Stored dataset items
------------------------------------------------

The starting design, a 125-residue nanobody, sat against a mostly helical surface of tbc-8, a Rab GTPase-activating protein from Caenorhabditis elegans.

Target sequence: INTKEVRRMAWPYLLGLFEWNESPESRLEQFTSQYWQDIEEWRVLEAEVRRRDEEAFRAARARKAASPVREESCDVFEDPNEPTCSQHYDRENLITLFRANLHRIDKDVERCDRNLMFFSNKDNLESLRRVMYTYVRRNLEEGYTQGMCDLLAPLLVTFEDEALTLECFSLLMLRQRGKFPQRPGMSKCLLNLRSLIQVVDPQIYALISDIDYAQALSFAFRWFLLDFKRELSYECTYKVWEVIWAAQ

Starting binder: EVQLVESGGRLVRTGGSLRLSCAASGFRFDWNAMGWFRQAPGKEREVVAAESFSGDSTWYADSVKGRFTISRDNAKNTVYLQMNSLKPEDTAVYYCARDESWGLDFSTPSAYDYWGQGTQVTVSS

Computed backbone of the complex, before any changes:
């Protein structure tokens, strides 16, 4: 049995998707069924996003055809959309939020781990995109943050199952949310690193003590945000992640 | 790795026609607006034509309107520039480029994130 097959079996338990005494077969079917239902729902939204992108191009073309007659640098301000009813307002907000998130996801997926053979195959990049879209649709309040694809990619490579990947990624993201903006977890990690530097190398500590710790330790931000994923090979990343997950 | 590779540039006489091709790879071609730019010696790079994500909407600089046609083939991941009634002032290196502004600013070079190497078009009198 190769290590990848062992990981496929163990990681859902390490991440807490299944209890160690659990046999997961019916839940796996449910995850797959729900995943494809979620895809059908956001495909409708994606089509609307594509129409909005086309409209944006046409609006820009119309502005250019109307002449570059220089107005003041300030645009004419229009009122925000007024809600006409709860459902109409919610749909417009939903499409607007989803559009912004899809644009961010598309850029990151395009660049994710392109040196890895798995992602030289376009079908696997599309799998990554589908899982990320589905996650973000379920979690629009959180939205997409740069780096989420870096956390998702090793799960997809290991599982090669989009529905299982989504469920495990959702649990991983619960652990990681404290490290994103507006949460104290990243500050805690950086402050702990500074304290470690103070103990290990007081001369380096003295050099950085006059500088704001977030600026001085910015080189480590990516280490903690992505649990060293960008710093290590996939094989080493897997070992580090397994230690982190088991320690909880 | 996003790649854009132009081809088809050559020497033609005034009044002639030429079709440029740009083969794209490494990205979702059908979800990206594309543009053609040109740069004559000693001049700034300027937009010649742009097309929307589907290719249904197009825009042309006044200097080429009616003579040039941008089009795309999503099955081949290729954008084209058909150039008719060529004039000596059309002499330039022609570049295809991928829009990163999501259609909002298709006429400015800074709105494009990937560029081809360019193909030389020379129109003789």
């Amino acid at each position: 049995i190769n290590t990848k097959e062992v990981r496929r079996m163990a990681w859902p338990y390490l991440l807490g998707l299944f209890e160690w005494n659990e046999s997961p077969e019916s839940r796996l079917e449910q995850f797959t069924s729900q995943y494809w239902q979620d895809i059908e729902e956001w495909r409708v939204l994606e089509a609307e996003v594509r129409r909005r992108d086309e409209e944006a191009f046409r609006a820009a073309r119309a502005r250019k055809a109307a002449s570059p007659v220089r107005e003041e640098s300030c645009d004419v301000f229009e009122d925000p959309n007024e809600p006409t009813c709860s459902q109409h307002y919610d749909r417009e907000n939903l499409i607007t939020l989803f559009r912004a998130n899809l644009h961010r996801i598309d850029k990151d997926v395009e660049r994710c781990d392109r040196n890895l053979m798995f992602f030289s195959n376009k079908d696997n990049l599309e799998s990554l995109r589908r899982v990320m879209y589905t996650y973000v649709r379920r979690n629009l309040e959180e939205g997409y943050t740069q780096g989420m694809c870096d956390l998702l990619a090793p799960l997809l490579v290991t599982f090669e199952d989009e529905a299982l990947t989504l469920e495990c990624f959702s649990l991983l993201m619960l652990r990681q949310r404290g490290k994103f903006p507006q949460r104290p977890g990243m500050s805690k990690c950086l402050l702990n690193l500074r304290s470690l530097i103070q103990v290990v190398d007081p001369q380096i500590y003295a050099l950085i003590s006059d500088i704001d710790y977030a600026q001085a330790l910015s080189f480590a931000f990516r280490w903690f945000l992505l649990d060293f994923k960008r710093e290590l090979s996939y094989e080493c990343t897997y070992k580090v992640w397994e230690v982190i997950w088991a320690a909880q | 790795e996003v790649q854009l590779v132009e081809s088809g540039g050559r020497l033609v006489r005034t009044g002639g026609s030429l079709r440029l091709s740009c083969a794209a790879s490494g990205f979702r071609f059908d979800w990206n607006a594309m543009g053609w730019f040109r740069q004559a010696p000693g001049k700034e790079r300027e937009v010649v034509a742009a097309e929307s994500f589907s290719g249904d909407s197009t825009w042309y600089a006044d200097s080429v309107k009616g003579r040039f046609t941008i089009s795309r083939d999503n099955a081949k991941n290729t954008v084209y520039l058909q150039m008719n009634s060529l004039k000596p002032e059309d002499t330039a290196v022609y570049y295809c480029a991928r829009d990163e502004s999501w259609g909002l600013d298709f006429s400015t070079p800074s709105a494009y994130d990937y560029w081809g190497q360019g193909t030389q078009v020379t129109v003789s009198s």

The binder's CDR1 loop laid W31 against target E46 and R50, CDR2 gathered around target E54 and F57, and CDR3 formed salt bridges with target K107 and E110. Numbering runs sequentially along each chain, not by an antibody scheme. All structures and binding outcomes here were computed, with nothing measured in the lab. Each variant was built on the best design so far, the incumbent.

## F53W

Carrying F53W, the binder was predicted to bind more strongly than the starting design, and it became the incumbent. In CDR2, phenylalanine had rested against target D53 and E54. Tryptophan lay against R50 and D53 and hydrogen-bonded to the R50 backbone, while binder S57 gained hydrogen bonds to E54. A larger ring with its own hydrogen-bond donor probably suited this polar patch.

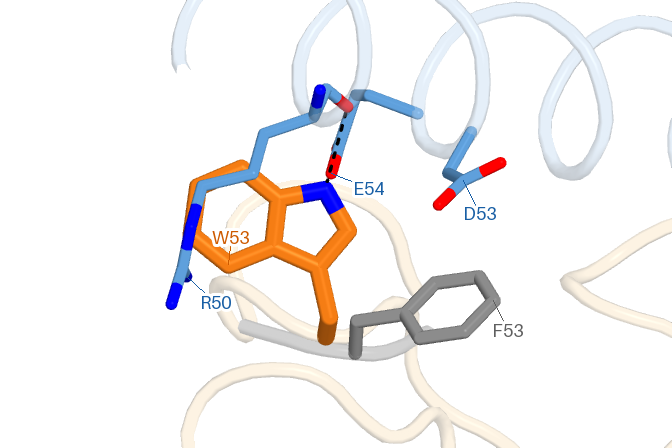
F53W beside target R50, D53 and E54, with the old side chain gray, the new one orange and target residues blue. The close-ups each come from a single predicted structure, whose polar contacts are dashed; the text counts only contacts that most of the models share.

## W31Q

------------------------------------------------

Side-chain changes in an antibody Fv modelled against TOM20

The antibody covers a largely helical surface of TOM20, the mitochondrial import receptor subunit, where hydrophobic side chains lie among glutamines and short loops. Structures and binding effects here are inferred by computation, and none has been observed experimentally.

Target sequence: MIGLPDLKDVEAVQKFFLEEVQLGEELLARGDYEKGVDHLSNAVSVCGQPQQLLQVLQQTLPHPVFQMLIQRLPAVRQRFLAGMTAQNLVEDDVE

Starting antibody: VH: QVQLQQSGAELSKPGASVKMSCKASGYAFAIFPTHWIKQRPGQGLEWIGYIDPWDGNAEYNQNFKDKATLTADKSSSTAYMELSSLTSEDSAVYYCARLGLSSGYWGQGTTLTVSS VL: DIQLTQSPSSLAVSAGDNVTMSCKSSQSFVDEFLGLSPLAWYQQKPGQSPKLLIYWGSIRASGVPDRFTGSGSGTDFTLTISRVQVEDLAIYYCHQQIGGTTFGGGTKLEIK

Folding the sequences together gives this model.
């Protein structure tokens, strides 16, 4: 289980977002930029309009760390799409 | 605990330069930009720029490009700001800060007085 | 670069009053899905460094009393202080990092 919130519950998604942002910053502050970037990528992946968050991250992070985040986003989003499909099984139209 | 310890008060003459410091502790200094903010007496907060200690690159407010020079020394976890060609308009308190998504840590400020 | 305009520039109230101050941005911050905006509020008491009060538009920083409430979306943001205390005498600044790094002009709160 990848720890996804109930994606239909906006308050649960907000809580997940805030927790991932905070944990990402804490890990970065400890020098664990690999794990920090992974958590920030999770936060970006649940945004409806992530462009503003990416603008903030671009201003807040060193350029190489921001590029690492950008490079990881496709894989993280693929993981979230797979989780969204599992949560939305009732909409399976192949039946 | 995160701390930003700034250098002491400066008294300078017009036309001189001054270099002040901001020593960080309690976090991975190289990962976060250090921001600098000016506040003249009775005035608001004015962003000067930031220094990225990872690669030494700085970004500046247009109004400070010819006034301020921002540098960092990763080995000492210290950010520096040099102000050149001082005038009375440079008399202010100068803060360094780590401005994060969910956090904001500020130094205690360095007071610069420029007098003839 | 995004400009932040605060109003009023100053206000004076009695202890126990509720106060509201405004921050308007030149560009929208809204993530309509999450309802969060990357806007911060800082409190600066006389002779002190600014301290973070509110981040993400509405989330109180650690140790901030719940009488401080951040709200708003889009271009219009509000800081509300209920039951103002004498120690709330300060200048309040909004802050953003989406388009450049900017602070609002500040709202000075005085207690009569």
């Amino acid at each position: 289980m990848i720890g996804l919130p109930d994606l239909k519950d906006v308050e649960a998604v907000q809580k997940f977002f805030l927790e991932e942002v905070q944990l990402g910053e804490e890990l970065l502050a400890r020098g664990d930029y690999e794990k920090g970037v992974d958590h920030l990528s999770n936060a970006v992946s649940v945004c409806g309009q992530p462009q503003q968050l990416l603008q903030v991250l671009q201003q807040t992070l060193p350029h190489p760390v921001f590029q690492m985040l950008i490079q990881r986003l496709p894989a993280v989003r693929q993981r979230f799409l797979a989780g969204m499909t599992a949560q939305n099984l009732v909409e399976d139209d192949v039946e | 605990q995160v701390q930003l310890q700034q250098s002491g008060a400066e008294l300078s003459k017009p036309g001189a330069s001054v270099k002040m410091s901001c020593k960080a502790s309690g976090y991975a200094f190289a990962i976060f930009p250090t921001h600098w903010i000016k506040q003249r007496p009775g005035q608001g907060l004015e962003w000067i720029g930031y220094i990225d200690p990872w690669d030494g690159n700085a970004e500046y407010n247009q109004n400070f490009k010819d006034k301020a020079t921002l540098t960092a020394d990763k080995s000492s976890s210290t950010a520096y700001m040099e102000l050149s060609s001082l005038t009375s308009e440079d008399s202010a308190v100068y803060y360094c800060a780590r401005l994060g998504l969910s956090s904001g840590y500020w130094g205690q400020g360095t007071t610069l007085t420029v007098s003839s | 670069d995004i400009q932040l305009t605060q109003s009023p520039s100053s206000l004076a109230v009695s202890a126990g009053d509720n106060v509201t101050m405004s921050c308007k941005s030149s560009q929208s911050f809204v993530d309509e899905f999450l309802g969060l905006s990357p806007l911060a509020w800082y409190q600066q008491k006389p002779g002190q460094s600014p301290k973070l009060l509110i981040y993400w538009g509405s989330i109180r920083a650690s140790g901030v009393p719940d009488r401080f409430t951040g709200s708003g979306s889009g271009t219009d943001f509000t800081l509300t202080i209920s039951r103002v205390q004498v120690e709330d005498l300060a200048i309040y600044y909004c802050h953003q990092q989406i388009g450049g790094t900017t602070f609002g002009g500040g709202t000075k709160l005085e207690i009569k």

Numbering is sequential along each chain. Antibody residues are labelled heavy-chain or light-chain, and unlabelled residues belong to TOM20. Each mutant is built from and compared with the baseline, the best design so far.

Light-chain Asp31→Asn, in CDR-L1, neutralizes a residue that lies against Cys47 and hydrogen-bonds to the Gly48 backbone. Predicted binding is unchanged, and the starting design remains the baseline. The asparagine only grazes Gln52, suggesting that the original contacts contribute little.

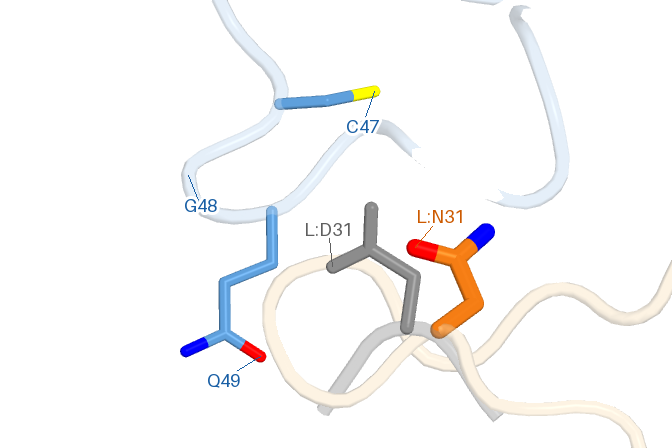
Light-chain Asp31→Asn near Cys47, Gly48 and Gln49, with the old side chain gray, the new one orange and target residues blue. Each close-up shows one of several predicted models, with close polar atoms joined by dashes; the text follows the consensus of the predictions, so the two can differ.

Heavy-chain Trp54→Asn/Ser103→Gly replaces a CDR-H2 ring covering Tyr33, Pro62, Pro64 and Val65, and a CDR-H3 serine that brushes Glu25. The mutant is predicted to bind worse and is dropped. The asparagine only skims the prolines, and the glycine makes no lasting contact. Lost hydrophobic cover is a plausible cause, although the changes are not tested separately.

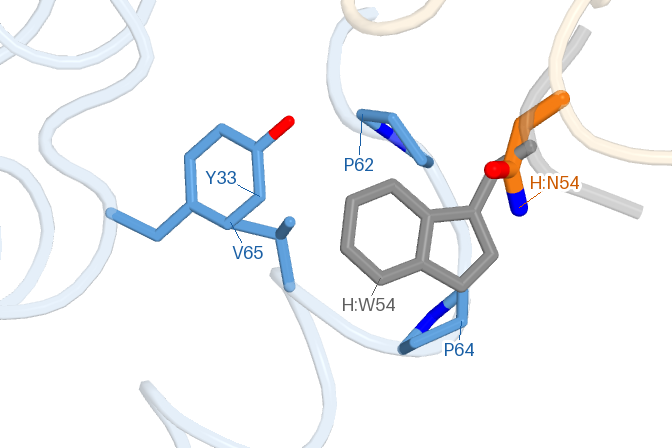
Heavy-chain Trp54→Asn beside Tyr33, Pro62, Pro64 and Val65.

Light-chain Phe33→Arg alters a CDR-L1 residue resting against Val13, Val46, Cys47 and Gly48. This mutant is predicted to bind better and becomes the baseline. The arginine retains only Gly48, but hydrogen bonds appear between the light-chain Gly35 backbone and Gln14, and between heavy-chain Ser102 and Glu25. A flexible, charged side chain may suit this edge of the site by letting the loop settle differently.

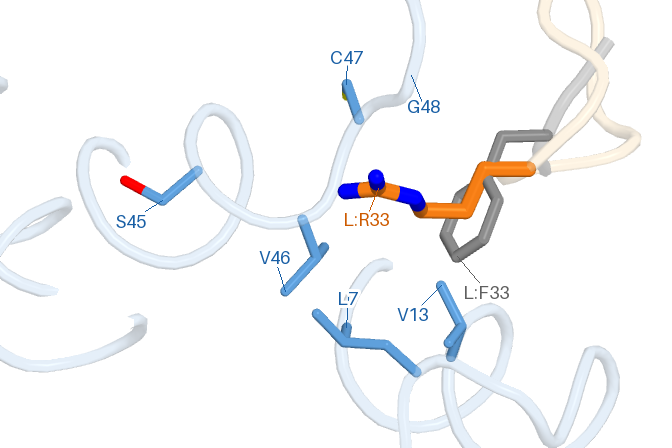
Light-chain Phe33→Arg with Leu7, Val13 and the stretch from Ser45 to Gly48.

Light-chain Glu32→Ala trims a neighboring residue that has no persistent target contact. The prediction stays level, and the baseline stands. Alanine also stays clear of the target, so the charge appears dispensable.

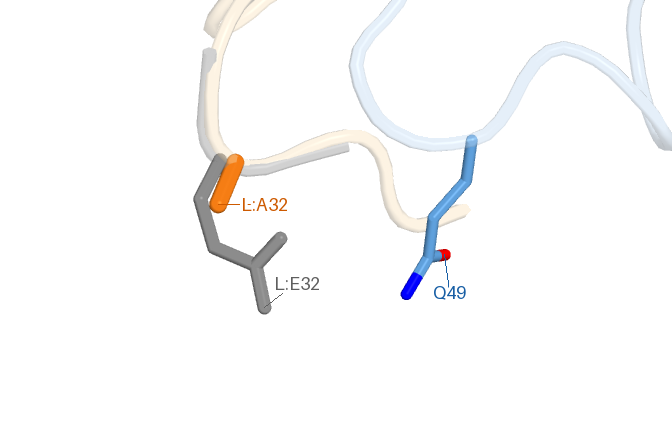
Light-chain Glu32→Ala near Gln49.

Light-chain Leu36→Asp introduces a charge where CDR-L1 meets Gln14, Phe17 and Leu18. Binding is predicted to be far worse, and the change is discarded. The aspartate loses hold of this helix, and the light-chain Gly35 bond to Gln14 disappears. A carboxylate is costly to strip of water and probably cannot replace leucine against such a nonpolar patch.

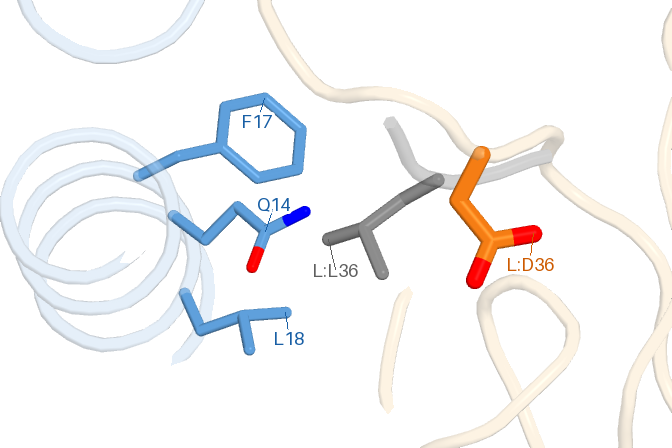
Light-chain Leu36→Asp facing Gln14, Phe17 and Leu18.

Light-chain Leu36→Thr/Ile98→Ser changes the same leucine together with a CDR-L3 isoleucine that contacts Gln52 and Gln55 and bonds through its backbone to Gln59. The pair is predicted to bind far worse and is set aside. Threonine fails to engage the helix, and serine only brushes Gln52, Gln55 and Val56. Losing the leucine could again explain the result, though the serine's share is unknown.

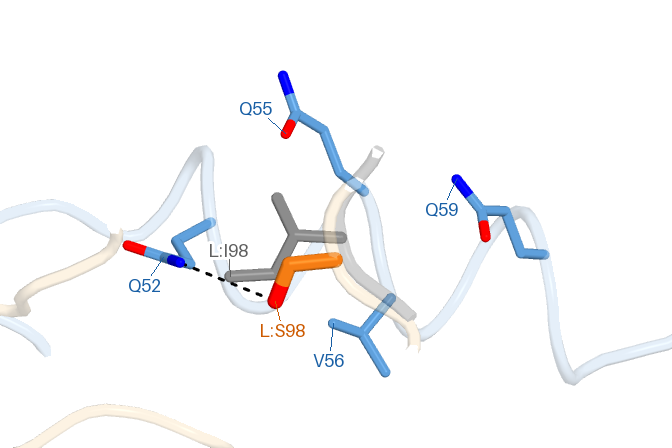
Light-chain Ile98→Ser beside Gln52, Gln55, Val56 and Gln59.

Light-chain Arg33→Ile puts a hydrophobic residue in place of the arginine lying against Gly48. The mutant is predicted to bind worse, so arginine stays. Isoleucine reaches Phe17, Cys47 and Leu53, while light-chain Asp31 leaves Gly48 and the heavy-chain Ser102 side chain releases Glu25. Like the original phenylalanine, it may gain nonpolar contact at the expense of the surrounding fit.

------------------------------------------------

- **REQUIRED WORK**
Using the records above, return verbatim only the part that opens with the line containing "Numbering is sequential" and closes with the line containing "Light-chain Glu32→Ala near Gln49."; pictures stay out.

- **ANSWER SECTION**
Numbering is sequential along each chain. Antibody residues are labelled heavy-chain or light-chain, and unlabelled residues belong to TOM20. Each mutant is built from and compared with the baseline, the best design so far.

Light-chain Asp31→Asn, in CDR-L1, neutralizes a residue that lies against Cys47 and hydrogen-bonds to the Gly48 backbone. Predicted binding is unchanged, and the starting design remains the baseline. The asparagine only grazes Gln52, suggesting that the original contacts contribute little.

Light-chain Asp31→Asn near Cys47, Gly48 and Gln49, with the old side chain gray, the new one orange and target residues blue. Each close-up shows one of several predicted models, with close polar atoms joined by dashes; the text follows the consensus of the predictions, so the two can differ.

Heavy-chain Trp54→Asn/Ser103→Gly replaces a CDR-H2 ring covering Tyr33, Pro62, Pro64 and Val65, and a CDR-H3 serine that brushes Glu25. The mutant is predicted to bind worse and is dropped. The asparagine only skims the prolines, and the glycine makes no lasting contact. Lost hydrophobic cover is a plausible cause, although the changes are not tested separately.

Heavy-chain Trp54→Asn beside Tyr33, Pro62, Pro64 and Val65.

Light-chain Phe33→Arg alters a CDR-L1 residue resting against Val13, Val46, Cys47 and Gly48. This mutant is predicted to bind better and becomes the baseline. The arginine retains only Gly48, but hydrogen bonds appear between the light-chain Gly35 backbone and Gln14, and between heavy-chain Ser102 and Glu25. A flexible, charged side chain may suit this edge of the site by letting the loop settle differently.

Light-chain Phe33→Arg with Leu7, Val13 and the stretch from Ser45 to Gly48.

Light-chain Glu32→Ala trims a neighboring residue that has no persistent target contact. The prediction stays level, and the baseline stands. Alanine also stays clear of the target, so the charge appears dispensable.

Light-chain Glu32→Ala near Gln49.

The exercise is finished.